▶ _Records provided_:
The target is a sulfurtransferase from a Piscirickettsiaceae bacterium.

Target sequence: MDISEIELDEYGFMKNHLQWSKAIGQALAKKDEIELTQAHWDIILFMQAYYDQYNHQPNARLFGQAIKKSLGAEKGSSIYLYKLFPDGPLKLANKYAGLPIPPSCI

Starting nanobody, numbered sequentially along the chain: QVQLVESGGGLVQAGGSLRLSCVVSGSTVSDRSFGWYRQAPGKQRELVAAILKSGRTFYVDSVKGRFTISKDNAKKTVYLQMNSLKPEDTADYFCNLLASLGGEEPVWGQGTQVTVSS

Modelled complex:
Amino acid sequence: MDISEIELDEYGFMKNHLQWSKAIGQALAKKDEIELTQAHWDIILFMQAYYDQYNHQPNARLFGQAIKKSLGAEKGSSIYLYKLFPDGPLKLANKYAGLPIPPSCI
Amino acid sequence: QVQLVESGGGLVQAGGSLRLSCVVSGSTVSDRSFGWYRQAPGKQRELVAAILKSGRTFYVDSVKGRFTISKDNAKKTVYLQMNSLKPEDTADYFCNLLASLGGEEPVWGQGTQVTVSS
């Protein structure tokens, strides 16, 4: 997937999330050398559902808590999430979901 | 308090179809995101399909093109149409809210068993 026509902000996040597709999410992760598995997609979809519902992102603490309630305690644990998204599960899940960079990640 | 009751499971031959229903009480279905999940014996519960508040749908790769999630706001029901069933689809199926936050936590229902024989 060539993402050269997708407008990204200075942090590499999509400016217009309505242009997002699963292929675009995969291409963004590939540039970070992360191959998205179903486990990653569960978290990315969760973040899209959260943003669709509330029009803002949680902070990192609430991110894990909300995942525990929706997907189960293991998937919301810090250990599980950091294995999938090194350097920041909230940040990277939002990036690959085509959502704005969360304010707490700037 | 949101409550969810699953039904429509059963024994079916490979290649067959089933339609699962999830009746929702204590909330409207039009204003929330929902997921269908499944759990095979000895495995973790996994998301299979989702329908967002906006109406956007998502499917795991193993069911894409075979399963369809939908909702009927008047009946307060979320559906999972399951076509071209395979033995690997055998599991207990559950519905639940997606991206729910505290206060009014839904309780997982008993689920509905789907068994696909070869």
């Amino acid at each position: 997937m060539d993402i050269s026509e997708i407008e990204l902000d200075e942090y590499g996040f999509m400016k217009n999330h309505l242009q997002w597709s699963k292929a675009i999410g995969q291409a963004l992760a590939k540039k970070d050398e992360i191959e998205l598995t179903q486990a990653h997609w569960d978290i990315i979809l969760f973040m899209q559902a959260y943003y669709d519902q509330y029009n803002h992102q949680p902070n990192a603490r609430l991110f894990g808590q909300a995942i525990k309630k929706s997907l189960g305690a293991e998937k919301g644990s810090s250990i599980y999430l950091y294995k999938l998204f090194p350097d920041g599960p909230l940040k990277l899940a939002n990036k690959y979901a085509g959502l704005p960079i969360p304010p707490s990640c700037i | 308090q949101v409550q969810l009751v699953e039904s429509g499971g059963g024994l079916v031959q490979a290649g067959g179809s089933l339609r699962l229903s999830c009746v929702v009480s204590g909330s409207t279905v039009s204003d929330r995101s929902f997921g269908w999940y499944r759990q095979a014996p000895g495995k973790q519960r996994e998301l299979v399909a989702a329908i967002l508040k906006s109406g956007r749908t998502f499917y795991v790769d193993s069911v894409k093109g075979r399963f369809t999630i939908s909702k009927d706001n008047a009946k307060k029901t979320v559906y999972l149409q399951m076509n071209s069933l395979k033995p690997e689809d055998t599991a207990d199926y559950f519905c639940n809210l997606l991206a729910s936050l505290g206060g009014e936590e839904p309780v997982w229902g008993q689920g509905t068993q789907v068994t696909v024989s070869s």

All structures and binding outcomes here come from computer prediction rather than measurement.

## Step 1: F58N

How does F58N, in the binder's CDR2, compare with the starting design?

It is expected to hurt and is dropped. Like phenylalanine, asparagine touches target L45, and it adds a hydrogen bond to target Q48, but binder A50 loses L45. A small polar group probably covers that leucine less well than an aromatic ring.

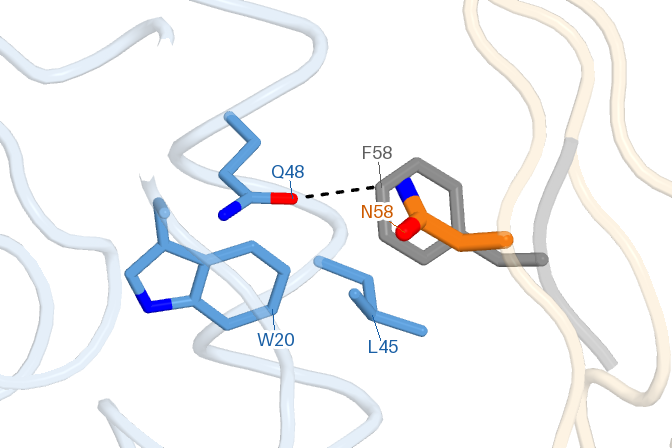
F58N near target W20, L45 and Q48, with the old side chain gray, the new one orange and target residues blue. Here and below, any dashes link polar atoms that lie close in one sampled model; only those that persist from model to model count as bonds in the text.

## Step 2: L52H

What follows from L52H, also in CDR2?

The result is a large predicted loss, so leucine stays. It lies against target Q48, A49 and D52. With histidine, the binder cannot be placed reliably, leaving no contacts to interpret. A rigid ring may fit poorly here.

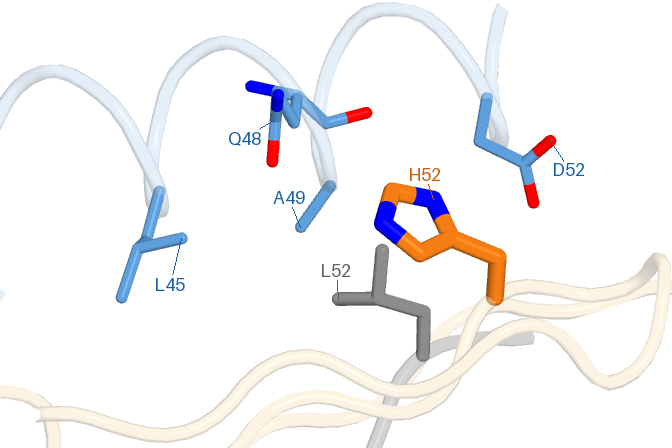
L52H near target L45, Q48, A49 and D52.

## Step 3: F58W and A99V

▶ _What is required_:
Would you report every line of the entries above containing the word "near"?

▶ _Solution for this task_:
F58N near target W20, L45 and Q48, with the old side chain gray, the new one orange and target residues blue. Here and below, any dashes link polar atoms that lie close in one sampled model; only those that persist from model to model count as bonds in the text.
L52H near target L45, Q48, A49 and D52.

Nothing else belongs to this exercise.